[Data for the task — start]
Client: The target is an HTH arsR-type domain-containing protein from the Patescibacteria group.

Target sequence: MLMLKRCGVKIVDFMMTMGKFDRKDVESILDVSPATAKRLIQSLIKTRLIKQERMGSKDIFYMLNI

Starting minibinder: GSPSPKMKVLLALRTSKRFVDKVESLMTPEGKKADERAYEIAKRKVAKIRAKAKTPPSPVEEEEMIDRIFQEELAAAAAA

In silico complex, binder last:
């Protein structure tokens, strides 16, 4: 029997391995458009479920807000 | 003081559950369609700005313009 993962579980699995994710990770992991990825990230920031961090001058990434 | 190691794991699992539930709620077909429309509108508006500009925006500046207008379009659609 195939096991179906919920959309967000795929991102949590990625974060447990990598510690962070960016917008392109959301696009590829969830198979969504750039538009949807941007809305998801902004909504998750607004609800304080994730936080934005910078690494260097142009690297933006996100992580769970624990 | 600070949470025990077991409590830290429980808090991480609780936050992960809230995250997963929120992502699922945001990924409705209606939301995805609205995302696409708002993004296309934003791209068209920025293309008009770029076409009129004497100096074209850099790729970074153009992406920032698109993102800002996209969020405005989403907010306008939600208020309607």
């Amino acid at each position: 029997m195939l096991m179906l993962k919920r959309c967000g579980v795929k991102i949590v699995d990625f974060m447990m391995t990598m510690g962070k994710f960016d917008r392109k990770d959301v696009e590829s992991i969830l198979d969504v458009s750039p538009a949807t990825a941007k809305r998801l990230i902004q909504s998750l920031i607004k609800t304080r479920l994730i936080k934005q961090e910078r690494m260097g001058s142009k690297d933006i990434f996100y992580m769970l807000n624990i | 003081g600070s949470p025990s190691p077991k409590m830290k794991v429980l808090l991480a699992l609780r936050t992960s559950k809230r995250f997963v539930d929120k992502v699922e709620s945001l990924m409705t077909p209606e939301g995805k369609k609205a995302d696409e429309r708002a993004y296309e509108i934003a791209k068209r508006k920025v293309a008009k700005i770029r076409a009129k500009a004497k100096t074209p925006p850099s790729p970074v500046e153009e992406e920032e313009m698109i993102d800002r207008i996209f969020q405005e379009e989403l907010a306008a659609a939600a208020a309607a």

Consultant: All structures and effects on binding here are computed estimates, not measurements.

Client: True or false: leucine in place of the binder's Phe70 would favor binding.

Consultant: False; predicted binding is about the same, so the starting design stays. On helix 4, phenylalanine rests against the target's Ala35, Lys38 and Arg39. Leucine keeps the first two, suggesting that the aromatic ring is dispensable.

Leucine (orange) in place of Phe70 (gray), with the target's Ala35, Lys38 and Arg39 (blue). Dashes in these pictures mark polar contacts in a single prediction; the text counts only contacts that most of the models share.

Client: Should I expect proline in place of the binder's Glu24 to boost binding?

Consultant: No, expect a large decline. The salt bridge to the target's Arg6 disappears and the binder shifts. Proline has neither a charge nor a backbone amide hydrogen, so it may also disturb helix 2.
[Data for the task — finish]
[Data for the task — start]
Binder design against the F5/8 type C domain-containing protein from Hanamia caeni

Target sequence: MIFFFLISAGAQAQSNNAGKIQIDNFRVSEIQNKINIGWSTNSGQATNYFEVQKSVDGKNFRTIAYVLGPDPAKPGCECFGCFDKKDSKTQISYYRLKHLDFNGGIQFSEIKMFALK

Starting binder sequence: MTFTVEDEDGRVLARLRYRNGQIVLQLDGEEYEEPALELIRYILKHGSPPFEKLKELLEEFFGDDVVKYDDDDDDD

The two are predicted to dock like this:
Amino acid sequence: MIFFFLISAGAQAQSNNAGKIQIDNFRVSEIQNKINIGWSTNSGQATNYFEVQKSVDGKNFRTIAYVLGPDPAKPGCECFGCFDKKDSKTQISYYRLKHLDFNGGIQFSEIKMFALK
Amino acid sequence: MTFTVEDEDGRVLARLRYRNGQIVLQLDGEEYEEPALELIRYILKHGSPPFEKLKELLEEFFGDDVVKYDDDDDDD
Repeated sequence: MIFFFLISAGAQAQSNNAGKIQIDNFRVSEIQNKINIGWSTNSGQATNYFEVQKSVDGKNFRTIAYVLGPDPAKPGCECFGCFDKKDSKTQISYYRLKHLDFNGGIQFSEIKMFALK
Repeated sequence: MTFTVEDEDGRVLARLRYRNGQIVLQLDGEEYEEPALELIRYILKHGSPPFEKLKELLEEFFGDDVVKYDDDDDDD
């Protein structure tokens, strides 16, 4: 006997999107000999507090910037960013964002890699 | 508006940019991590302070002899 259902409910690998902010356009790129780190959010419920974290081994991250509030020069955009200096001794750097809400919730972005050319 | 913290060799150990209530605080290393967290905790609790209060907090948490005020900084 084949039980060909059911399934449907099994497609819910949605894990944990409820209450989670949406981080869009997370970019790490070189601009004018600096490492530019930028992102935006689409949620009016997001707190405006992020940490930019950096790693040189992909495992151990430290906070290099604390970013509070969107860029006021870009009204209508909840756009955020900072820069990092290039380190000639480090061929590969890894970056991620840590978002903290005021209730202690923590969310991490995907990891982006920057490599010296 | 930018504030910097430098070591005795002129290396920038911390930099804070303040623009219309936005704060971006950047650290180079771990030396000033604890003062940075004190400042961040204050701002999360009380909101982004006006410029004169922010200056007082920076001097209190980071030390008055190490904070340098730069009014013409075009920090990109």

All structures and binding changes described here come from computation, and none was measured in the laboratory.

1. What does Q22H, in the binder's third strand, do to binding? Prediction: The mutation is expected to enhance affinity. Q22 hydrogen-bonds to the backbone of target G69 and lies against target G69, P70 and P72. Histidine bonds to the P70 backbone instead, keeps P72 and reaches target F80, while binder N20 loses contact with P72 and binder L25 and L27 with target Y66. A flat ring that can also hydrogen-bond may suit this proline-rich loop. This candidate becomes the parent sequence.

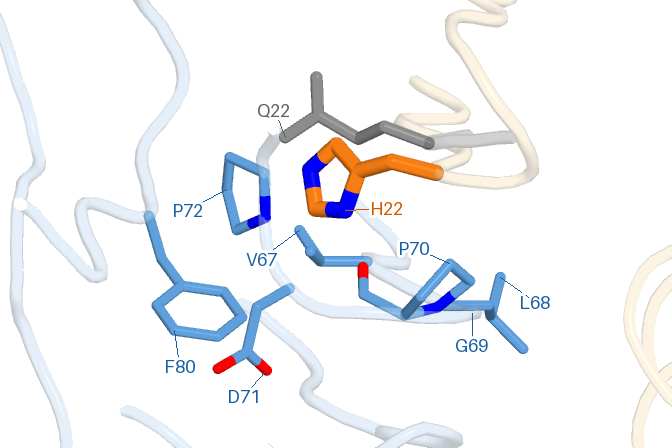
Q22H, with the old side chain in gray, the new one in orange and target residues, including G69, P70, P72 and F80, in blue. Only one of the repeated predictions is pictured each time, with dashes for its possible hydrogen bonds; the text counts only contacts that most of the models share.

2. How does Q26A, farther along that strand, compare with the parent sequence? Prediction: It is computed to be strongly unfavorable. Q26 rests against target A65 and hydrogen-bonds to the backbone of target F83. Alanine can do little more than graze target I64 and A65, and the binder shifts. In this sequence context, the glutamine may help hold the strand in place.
[Data for the task — finish]
## Task statement
Copy out each line of the listing that holds "blue".

## Solution to the exercise
Leucine (orange) in place of Phe70 (gray), with the target's Ala35, Lys38 and Arg39 (blue). Dashes in these pictures mark polar contacts in a single prediction; the text counts only contacts that most of the models share.
Q22H, with the old side chain in gray, the new one in orange and target residues, including G69, P70, P72 and F80, in blue. Only one of the repeated predictions is pictured each time, with dashes for its possible hydrogen bonds; the text counts only contacts that most of the models share.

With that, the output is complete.